Люди уже знали, что ни одно мое уличное выступление не
обходится без музыки — иногда я исполнял гимн, иногда под аккомпанемент лютни
читал нараспев короткую поэму. Для меня то было подобием занятной игры, о
которой никто более не догадывался, — мне любопытно было проверить, в
течение скольких дней я смогу обойтись без пламенных речей и при помощи одного
лишь пения сумею удержать внимание собравшихся.
Через десять лет после прибытия в Италию я принял посвящение
в духовный сан. Это могло бы произойти гораздо раньше, будь у меня такое
желание. Однако я намеренно готовился к столь важному событию без всякой
поспешности, с превеликим тщанием. Почти все эти годы я провел в пути, пешком
преодолевая значительные расстояния, встречаясь с людьми и неся им Слово Божие.
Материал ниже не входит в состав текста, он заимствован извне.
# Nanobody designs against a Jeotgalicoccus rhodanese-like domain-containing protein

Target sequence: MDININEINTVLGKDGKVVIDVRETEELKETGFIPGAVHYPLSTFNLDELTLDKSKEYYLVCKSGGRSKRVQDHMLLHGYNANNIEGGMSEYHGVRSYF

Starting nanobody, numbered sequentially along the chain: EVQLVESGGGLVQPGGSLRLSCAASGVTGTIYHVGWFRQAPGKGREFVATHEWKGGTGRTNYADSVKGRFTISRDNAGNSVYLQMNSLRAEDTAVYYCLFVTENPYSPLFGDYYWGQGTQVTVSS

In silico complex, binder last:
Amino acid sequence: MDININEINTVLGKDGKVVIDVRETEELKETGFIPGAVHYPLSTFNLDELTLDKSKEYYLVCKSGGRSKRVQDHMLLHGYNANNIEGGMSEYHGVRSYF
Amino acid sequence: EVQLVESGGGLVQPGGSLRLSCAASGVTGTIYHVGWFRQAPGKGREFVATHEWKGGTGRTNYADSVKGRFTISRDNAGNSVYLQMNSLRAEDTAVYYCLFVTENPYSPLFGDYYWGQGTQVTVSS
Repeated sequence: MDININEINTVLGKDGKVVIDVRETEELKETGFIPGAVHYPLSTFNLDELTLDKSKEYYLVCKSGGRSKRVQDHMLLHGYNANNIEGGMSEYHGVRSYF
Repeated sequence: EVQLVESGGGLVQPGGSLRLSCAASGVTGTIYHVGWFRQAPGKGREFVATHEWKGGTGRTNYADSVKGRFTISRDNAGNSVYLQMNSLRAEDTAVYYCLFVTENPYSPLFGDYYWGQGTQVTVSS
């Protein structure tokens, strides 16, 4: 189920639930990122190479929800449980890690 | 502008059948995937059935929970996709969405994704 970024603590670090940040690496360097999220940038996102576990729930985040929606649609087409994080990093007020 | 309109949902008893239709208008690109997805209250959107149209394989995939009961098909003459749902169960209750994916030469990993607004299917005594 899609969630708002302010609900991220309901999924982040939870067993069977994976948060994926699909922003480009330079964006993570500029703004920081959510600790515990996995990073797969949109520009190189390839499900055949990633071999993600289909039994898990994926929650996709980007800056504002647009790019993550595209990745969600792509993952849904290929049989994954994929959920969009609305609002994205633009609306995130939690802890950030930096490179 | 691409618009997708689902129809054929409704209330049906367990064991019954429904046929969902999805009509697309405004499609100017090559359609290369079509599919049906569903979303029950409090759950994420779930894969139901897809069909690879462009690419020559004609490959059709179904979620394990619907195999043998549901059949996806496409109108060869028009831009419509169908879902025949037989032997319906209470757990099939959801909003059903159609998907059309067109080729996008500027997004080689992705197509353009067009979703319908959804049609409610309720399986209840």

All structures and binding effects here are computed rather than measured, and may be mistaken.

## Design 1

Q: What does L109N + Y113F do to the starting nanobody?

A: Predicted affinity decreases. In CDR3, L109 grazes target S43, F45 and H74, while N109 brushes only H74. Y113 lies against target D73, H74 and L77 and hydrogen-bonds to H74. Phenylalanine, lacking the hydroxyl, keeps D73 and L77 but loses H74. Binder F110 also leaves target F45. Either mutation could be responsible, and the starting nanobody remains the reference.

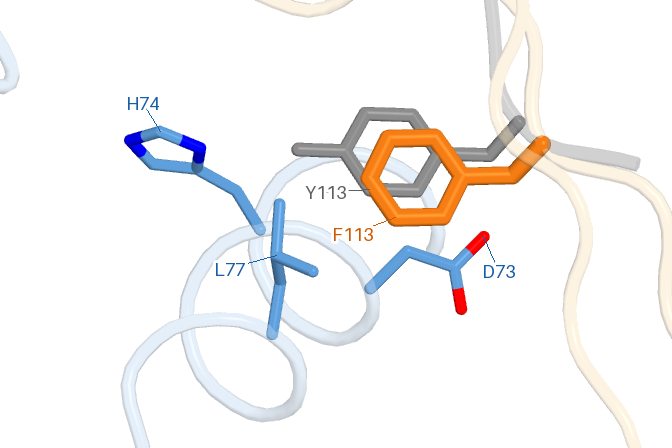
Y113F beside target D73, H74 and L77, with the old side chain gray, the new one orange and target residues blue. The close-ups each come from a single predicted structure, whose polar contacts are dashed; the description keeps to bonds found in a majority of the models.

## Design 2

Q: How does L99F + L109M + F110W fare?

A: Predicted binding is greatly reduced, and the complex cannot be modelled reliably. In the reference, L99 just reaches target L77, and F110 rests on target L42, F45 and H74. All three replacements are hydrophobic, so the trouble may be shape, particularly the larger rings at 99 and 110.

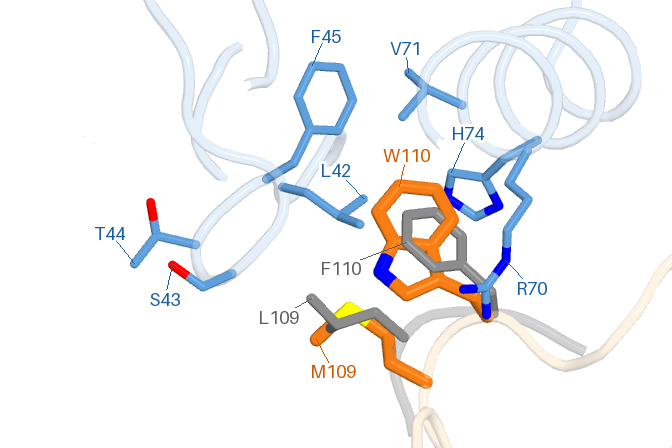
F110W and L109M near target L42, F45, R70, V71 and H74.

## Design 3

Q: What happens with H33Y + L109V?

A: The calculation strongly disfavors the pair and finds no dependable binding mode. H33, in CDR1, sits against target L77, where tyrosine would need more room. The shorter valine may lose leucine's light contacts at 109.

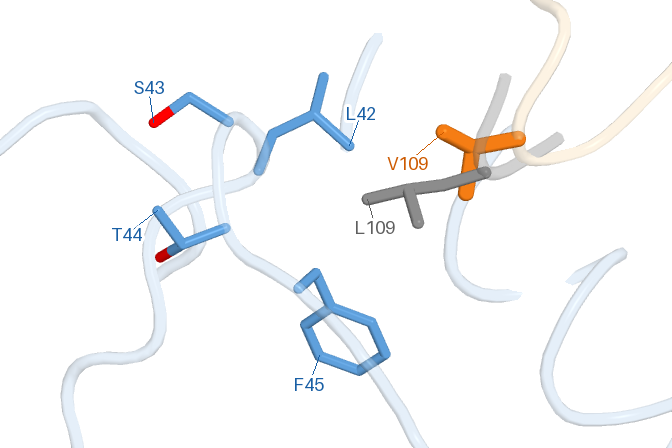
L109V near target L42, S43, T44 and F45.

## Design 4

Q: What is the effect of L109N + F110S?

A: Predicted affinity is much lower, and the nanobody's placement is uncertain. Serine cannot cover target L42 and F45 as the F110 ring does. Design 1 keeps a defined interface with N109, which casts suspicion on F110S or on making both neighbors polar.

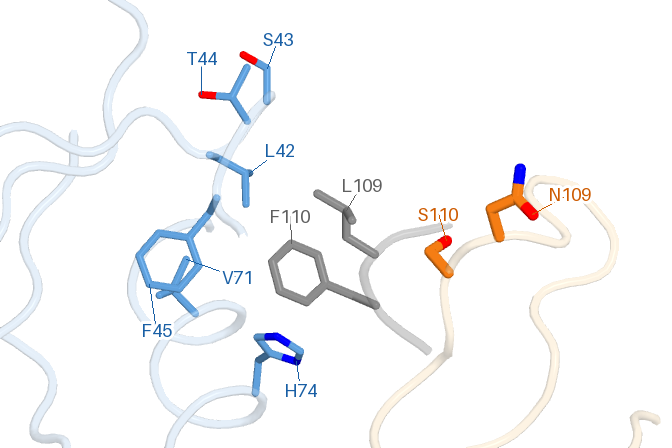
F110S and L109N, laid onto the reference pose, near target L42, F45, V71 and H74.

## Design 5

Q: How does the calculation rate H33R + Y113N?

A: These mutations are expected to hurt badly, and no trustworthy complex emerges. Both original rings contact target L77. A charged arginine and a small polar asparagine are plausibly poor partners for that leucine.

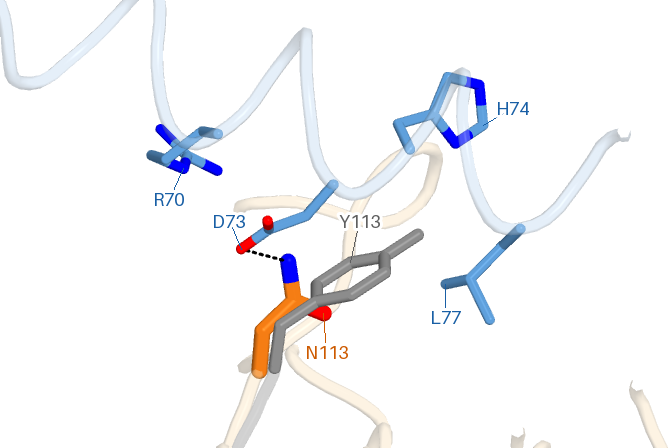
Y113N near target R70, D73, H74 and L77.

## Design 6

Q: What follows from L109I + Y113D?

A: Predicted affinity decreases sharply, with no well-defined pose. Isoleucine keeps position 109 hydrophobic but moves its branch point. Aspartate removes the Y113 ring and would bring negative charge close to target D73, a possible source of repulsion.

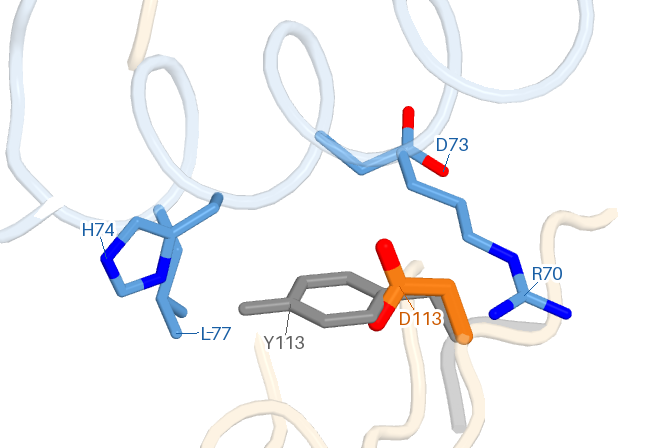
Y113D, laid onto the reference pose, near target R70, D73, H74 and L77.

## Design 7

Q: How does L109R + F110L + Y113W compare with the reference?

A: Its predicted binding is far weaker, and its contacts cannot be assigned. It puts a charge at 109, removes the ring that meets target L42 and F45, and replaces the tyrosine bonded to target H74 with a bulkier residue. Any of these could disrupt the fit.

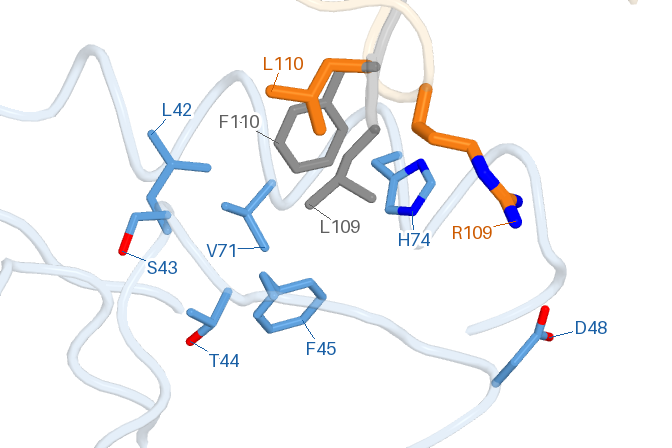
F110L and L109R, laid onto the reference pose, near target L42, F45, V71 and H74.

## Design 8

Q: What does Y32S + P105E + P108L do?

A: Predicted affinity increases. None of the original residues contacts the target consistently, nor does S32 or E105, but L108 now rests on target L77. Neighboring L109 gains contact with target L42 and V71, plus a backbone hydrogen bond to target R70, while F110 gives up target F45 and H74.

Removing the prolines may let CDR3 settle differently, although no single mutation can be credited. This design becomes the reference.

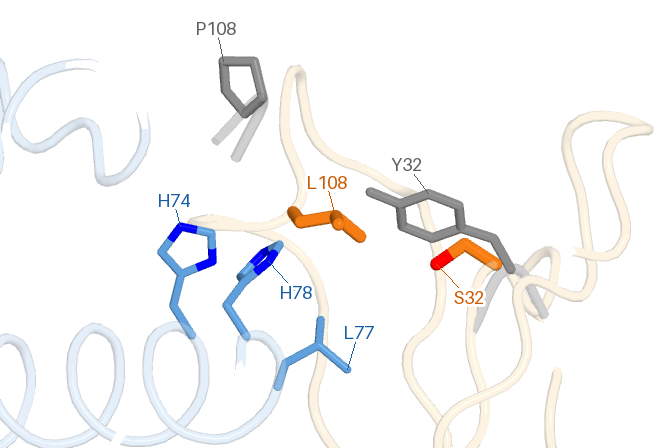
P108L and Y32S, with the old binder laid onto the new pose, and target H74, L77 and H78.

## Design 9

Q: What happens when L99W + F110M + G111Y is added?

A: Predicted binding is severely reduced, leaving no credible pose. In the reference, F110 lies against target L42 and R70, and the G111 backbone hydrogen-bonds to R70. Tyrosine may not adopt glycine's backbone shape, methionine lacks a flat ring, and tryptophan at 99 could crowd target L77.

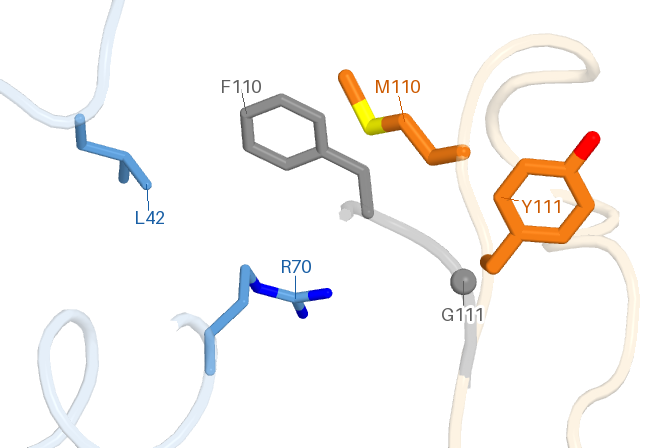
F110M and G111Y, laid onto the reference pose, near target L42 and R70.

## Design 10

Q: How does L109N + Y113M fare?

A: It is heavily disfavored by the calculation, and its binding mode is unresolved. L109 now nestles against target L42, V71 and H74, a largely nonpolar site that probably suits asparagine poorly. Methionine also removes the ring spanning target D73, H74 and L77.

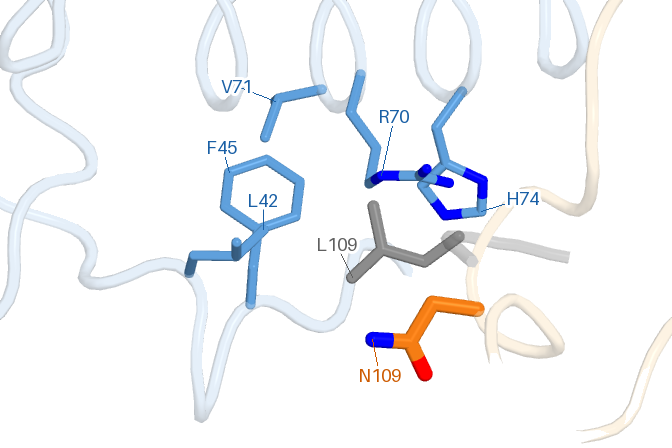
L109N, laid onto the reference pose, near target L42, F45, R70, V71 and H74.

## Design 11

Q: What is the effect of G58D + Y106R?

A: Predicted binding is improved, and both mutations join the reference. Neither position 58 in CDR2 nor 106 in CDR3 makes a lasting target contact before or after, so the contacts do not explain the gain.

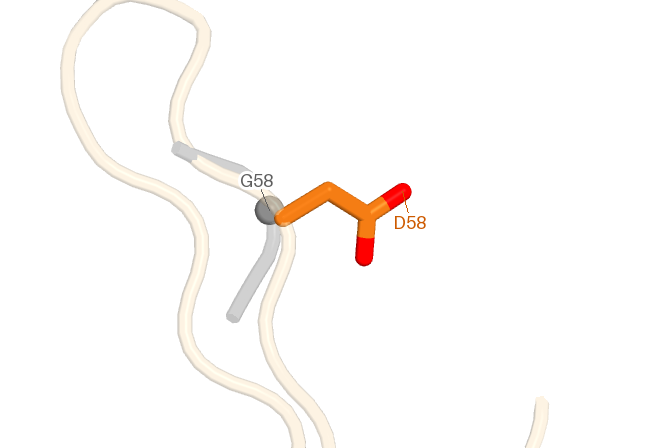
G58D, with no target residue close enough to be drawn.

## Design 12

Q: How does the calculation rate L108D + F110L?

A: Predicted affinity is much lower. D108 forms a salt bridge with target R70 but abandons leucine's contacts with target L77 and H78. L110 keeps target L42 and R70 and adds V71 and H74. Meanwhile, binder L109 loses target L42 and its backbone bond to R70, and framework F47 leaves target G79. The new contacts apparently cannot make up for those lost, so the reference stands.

Время не имело для меня никакого значения. Я чувствовал, что мне не следует
торопиться навстречу своему уделу.
После того как я был посвящен в сан, остатки страха перед
самыми опасными недугами покинули меня. Я пел для неизлечимых больных, которые
нуждались в духовном утешении более, чем в уходе. Я входил в зачумленные дома,
которые все прочие боязливо обходили стороной.
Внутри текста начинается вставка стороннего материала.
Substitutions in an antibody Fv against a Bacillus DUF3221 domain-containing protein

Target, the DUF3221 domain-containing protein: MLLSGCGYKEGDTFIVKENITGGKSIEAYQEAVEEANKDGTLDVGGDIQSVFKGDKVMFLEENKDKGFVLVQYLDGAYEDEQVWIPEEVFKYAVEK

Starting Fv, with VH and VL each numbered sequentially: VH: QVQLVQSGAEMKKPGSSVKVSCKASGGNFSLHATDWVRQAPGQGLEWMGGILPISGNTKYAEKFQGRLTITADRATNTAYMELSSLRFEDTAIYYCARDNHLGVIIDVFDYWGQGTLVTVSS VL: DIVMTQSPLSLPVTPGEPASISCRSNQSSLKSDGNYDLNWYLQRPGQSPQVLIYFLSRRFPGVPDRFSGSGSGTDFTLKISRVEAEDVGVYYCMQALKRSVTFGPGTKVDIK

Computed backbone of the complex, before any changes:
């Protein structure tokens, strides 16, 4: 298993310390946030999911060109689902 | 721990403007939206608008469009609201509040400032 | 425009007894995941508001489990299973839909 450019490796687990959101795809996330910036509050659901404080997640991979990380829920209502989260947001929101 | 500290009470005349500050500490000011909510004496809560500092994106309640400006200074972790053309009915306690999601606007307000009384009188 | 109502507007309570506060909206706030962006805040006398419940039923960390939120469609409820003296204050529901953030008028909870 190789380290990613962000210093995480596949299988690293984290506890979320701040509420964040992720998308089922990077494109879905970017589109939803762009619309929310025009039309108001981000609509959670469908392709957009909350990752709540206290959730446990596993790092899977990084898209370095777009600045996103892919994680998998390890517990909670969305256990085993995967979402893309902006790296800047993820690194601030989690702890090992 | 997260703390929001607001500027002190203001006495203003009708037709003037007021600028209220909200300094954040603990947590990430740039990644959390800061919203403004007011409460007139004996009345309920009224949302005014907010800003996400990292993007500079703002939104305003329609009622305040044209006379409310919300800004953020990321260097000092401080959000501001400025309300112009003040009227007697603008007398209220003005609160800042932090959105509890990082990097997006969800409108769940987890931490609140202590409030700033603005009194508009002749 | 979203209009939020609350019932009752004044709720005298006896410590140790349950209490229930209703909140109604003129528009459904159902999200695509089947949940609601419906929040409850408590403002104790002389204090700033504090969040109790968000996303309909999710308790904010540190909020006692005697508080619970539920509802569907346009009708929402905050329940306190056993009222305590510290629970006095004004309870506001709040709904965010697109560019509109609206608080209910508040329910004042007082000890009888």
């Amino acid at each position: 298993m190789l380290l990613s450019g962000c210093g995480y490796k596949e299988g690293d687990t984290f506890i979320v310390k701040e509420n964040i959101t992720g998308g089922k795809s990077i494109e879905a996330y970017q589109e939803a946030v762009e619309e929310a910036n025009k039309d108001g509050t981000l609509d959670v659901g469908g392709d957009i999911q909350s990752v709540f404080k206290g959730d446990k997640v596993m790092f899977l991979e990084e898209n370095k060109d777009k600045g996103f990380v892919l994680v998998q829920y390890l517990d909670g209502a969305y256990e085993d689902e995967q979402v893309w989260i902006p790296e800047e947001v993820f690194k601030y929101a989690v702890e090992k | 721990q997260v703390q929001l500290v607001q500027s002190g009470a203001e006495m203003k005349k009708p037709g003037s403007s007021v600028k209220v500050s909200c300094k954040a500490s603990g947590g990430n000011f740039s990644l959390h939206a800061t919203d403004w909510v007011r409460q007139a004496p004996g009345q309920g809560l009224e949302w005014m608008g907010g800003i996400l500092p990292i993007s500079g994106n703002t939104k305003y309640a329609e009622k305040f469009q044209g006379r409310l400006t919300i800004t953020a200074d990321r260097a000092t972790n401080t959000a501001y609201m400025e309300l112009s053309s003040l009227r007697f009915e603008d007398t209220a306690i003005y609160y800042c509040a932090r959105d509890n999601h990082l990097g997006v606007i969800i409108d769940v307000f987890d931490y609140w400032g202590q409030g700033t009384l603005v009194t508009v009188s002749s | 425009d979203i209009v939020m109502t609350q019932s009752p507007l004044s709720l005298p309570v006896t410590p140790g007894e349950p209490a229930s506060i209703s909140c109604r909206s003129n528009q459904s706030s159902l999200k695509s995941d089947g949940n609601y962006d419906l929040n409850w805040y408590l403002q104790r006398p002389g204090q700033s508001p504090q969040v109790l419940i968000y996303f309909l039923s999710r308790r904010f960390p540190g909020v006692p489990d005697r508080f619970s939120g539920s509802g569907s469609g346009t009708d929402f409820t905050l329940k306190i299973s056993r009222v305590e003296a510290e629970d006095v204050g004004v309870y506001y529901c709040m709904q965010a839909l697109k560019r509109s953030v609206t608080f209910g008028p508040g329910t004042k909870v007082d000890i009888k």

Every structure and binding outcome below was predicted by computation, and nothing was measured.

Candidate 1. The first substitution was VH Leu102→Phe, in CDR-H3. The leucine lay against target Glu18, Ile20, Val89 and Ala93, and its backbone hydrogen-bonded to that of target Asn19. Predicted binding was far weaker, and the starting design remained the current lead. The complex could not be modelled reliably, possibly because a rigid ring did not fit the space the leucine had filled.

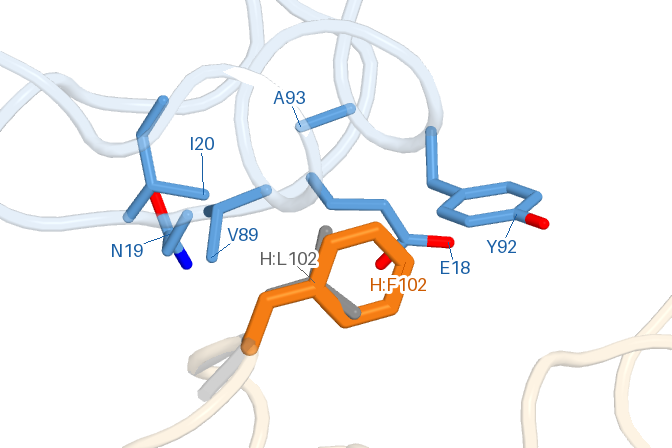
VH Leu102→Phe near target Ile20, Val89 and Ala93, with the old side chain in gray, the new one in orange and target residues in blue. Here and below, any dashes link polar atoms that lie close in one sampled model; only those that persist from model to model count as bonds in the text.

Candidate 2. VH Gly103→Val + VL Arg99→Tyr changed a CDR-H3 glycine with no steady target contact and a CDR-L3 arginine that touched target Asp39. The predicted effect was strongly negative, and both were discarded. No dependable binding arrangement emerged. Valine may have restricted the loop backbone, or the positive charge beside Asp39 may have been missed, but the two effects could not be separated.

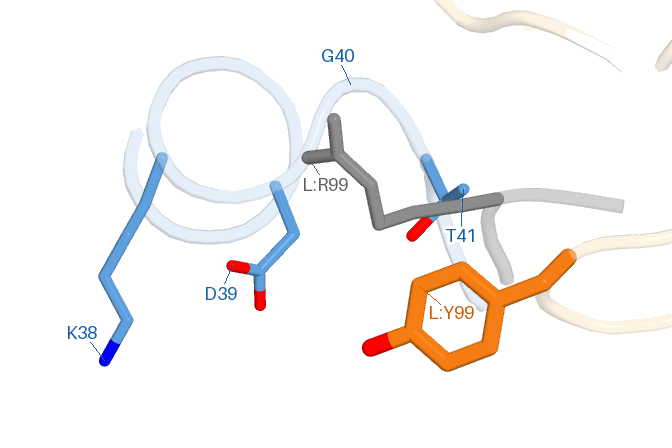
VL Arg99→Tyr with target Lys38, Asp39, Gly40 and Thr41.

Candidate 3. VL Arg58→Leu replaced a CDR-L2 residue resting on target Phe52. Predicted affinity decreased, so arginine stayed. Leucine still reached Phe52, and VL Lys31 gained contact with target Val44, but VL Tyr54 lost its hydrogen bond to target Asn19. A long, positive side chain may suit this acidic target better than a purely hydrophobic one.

Однако не все в моей жизни было безоблачно. Тайная
червоточина точила меня. Порой во сне я невольно вспоминал о своем рождении, о
своей жуткой тайне, и всякий раз меня охватывал ужас. Я просыпался в холодном
поту, садился, стряхивая с себя остатки кошмарного видения, и твердил про себя:
«Нет, это невозможно». Потом я ложился вновь и, вперившись взглядом в темноту,
сознавал, что привидевшийся мне томительный сон — правда. Да, в отличие от всех
других людей, я не имел ни нормальной семьи, ни детства. Я — вовсе не тот, за
кого меня принимают. И я снова с мучительной отчетливостью видел свою
мать-королеву, темные воды реки, по которой мы с отцом спасались бегством,
мрачные пейзажи горной Шотландии.
Иногда мне казалось, что после этих тяжких сновидений
слежка, которую я давно уже замечал за собой, становилась более откровенной и
количество соглядатаев прибавлялось. Пытаясь обрести покой, я внушал себе, что
виной всему мое разыгравшееся воображение. Тем не менее тревожные мысли и
воспоминания посещали меня все чаще, и мрачные тени, которые они бросали на мою
жизнь, сгущались.
Признаюсь, меня нельзя было назвать монахом, безупречно
соблюдающим все обеты. Если вы помните, молоко всегда оставалось моей
излюбленной пищей. Дьявол часто искушал меня видением женской груди,
переполненной молоком. Даже во время Великого поста я не мог обойтись без
молока, и нарушение поста являлось самым тяжким моим грехом. Деревенский сыр я
тоже очень любил и ел его пригоршнями. Мягкая, нежная пища неизменно возбуждала
мой аппетит, но пристрастие к молоку и сыру было особенно сильным.
Как-то ранним утром я шел через поле, где паслись коровы.
Рассвет лишь занимался, вокруг не было ни души. По крайней мере, мне так
казалось. Подойдя к одной из коров, я с наслаждением припал к ее вымени и
принялся с жадностью сосать теплое молоко.
Напившись вдоволь, я растянулся на траве, глядя в светлеющее
небо. Поступок, только что мною совершенный, представлялся мне отвратительным и
грязным. Одиночество мое нарушил пожилой крестьянин. Одет он был бедно, хотя
чрезвычайно чисто и аккуратно, лицо его потемнело от многолетней работы на
солнце.
Завидев меня, он что-то испуганно прошептал и бросился
наутек. Вскочив, я поднял длинные полы своей рясы и побежал вслед за ним.
— Что ты сказал? — спросил я, без труда догнав
старика. Злобно сверкнув глазами, он вновь прошептал что-то нечленораздельное —
возможно, то было проклятие — ив следующую секунду умчался прочь с неожиданной
для столь пожилого человека скоростью.